Records provided: Begin

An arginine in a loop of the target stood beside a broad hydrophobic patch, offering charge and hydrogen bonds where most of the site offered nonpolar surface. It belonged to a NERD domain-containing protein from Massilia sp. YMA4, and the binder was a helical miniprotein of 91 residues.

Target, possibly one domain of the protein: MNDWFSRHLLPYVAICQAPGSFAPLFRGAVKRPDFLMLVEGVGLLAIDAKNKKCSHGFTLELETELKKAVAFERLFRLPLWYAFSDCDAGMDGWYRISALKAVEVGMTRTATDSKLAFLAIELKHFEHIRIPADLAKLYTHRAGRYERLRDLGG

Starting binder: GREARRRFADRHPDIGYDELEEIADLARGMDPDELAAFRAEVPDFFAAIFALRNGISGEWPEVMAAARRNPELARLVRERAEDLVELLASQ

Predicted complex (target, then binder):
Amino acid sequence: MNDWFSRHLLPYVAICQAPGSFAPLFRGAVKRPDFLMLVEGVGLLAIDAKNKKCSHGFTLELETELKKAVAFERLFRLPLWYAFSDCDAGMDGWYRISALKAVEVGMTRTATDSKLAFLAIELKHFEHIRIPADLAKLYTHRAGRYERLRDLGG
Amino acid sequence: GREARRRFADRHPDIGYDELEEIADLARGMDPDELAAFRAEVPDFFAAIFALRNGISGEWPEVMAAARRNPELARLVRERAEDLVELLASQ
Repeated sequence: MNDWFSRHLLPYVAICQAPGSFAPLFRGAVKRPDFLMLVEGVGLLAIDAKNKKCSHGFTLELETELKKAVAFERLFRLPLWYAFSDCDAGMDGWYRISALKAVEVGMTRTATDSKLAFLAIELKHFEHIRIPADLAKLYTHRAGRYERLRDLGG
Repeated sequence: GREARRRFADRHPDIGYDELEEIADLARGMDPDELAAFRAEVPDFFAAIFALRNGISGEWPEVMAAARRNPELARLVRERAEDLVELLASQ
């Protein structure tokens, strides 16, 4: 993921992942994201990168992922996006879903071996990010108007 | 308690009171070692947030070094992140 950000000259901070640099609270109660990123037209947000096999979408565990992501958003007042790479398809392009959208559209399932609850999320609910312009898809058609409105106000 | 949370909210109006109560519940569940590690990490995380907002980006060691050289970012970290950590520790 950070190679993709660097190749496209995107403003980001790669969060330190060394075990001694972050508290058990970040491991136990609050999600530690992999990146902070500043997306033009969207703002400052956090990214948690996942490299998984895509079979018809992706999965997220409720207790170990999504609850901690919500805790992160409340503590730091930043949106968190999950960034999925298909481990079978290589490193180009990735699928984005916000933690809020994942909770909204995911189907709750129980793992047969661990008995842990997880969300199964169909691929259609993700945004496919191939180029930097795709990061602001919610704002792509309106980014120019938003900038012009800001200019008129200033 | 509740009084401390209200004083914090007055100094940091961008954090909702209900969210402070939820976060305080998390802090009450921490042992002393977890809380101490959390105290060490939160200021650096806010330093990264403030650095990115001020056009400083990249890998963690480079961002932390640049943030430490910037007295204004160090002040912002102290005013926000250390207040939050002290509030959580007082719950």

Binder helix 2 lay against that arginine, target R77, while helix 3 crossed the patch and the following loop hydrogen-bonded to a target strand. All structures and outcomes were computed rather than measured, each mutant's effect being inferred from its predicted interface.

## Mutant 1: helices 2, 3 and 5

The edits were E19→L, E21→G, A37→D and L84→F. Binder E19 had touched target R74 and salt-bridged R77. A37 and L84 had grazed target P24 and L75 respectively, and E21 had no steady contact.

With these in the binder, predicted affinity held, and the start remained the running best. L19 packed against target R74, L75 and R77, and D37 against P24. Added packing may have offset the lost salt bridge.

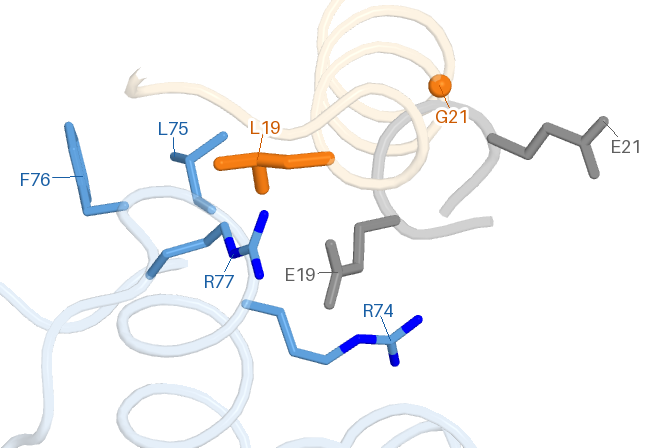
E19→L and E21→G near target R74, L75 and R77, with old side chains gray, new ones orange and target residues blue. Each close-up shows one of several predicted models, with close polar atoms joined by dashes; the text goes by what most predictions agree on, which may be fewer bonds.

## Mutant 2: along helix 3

Records provided: End

- [Description of the task] Start at the line holding "With these in" and stop at the last line of the entries above. Repeat those lines exactly, pictures excluded.

- [Answer]
With these in the binder, predicted affinity held, and the start remained the running best. L19 packed against target R74, L75 and R77, and D37 against P24. Added packing may have offset the lost salt bridge.

E19→L and E21→G near target R74, L75 and R77, with old side chains gray, new ones orange and target residues blue. Each close-up shows one of several predicted models, with close polar atoms joined by dashes; the text goes by what most predictions agree on, which may be fewer bonds.

## Mutant 2: along helix 3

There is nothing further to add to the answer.